I ask this before suggesting an idea for Ardour in case there’s a value hidden somewhere in the session file that at least states how much time was spent in the session.
However, I don’t know what platform you are on and my example isn’t open source. I actually ended up just making a note of the time I started and finished and added them to a spreadsheet which worked out total time.

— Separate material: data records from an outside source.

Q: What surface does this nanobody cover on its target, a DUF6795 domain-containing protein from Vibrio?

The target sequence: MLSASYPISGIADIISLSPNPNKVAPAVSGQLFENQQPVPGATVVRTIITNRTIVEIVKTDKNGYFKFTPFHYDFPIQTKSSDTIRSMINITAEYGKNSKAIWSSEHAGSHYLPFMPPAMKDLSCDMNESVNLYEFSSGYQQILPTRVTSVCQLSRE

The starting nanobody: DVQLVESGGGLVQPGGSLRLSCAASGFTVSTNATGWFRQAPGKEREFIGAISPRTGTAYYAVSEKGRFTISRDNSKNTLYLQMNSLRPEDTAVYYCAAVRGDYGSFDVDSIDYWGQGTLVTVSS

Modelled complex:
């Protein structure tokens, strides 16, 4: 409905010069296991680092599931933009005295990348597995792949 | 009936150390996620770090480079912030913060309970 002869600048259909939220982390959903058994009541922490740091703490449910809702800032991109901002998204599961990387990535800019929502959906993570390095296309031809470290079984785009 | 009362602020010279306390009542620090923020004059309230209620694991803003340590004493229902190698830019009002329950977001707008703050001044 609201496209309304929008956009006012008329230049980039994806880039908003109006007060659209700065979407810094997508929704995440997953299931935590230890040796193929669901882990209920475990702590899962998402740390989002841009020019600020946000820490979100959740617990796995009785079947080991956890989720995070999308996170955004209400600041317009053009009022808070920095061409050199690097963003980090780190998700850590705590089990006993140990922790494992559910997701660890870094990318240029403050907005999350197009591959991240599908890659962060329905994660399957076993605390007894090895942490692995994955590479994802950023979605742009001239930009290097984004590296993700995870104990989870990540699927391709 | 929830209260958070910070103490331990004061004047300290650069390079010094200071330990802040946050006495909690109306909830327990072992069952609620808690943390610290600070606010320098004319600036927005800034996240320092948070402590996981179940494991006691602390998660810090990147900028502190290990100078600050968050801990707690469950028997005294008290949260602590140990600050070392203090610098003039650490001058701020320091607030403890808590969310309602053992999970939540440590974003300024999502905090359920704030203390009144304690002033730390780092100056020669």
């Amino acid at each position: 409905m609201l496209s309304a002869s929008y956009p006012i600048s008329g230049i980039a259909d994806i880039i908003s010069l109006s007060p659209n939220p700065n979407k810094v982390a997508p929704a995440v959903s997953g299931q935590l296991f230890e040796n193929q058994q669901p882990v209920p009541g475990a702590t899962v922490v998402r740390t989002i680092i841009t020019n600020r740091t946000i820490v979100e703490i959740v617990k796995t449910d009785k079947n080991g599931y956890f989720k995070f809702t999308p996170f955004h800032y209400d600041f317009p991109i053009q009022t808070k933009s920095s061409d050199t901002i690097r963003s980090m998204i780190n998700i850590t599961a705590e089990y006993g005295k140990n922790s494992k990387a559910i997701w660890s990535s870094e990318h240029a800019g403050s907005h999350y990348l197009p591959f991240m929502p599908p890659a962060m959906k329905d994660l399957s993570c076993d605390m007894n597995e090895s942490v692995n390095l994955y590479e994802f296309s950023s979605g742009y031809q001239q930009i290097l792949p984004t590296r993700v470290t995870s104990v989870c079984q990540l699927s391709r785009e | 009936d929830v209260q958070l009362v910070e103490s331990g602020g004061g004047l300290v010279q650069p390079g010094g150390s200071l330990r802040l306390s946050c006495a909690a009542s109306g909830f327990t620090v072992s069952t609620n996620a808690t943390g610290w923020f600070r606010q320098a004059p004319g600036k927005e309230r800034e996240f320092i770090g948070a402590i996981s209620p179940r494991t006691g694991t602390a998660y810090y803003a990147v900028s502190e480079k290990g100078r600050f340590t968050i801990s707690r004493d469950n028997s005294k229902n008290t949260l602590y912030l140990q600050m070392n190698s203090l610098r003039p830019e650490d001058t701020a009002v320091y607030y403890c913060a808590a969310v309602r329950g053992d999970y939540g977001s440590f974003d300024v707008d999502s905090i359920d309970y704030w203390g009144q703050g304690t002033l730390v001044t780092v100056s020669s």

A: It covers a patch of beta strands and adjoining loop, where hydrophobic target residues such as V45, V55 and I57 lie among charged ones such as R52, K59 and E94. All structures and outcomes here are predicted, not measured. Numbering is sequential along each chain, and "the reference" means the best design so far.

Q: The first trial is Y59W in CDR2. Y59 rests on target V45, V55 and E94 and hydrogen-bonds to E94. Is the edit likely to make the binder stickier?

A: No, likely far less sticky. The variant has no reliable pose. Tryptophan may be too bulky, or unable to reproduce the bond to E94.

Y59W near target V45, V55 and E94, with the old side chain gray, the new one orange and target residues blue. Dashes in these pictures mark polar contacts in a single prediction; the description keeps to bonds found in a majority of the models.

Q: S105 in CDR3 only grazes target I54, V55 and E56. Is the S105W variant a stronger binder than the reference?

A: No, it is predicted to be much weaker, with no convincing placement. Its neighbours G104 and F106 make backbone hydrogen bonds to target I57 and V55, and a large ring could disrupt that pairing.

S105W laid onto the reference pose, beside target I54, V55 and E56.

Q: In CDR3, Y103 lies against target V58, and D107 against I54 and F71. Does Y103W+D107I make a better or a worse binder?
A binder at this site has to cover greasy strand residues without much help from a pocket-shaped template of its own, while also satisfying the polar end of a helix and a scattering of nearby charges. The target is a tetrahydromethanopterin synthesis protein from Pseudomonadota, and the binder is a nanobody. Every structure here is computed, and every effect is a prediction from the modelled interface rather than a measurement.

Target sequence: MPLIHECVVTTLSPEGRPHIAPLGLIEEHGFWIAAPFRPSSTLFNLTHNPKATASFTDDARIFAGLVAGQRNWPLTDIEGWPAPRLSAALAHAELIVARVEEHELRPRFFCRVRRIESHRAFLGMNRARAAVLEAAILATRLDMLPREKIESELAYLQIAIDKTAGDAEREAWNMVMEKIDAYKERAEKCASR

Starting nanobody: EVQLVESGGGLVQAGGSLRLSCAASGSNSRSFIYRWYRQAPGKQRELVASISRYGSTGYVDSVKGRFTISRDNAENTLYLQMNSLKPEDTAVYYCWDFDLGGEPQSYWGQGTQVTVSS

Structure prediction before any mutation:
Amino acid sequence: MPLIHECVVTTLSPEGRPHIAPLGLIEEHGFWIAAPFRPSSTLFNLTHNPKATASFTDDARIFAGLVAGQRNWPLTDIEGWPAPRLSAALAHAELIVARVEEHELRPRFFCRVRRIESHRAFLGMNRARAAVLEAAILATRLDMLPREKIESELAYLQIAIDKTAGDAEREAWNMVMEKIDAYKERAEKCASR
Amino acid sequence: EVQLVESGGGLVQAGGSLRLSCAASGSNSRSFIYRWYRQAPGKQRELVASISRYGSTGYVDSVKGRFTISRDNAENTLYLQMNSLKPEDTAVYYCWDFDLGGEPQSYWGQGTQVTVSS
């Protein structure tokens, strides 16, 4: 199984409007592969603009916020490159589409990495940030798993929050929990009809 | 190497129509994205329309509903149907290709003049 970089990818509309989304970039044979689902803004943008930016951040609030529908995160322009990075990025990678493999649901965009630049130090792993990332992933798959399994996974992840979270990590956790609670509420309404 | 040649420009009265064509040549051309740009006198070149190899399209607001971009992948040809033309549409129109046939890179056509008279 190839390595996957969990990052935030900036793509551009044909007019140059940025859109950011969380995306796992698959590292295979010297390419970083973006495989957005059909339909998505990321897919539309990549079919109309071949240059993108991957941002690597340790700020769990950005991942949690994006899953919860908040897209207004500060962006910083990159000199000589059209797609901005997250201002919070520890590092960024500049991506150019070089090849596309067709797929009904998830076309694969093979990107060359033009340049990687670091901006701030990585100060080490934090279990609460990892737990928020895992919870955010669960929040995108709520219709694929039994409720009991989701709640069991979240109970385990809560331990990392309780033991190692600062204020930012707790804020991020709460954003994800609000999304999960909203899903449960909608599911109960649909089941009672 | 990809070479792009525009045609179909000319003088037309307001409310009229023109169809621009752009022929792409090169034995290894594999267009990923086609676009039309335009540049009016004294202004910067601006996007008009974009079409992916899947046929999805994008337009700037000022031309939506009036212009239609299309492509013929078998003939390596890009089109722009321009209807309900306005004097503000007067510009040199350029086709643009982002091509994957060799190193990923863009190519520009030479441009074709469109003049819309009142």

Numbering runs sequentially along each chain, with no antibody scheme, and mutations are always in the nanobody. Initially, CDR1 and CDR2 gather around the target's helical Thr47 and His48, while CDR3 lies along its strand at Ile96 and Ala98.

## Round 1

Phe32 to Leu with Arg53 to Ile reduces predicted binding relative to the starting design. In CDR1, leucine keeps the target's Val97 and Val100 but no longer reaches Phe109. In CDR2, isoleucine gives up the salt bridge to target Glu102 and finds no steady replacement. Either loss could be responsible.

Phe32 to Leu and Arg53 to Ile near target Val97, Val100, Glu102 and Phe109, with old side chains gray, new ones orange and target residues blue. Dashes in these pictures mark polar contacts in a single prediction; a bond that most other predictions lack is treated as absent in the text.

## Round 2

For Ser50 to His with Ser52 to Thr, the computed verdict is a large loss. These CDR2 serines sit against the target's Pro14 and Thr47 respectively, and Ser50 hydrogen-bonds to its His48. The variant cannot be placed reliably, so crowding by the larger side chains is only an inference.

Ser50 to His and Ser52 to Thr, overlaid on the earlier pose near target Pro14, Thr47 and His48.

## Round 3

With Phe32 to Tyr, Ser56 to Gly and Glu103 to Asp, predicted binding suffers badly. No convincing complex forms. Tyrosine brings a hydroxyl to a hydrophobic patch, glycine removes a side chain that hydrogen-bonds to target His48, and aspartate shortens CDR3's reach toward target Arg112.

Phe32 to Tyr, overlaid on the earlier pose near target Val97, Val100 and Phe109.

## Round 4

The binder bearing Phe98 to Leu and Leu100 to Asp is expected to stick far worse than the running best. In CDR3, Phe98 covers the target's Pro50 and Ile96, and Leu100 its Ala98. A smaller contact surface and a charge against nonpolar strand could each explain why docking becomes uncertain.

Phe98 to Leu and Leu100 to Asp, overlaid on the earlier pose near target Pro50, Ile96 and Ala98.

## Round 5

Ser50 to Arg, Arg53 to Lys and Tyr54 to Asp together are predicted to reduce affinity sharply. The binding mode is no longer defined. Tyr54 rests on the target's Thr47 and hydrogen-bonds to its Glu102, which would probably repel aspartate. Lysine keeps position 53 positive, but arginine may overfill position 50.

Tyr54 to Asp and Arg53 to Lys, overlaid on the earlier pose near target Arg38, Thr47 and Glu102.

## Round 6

However, after absentmindedly leaving the DAW open and plugin running too many times and/or not keeping track of time, I moved to charging by final length of song/project and number of tracks involved giving the customer a very accurate figure upfront
Thanks for the reply. Especially since I’m starting with this keep-track-of-time-for-charging-purposes and a sometimes a good advice is better than a plugin.
Yup, the “ProjectTime” plugin was exactly what I was looking for. I now have something to make more concrete for web searches.
And, by the way, I’m under Linux and, yes, an open source solution would be optimal. Just in case anyone else has any other solution that’s out there.
Maybe it’s possible to use systemd to keep time of your sessions but a quick’n’dirty hack would be to use something like this
#!/bin/bash
# Where to log the info
LogFile=~/ArdourRunningTime.txt
# How long to wait before each new check if Ardour is still running
# Can be like 10s or 5m depending on desired granularity
Sleep=1m
Stop=0
# Wait for ardour to start
sleep 5
# Get the pid
Ard=`ps ax | grep ardour-6| grep -v grep | awk '{print $5}' `
#
StartTime=`date +%s`
while [ $Stop -ne 1 ]
do
sleep $Sleep
pidof $Ard > /dev/null
# If pidof can't find the Ardour process then finish up
if [ $? -ne 0 ];then
Stop=1
StopTime=`date +%s`
date >> $LogFile
RunningMin=`echo "scale=2;($StopTime-$StartTime)/60"|bc`
echo " Ardour was running for $RunningMin minutes" >> $LogFile
fi
done
Save it to ~/RunArdourTimer.sh and then add
bash ~/RunArdourTimer.sh &
before the exec line in the ardour start script.
The script requires that ‘bc’, the command line calculator, is installed.
I managed to get it open in LinVST/wine-staging but I don’t recommend it. Crashed on trying to access the log file. A native solution is always the answer!
On linux if you start from the command line you can use the “time” command:
$ time ardour
[… lots of messages from ardour …]
[… quit ardour …]
|real|2m16.980s|
|user|0m49.969s|
|sys|0m3.029s|
In that case, I suppose the only benefits in using something like Watson would be ability to tag a project (separate timings for recording, mixing, mastering, exporting etc) and the report command for easy transfer to invoice or similar.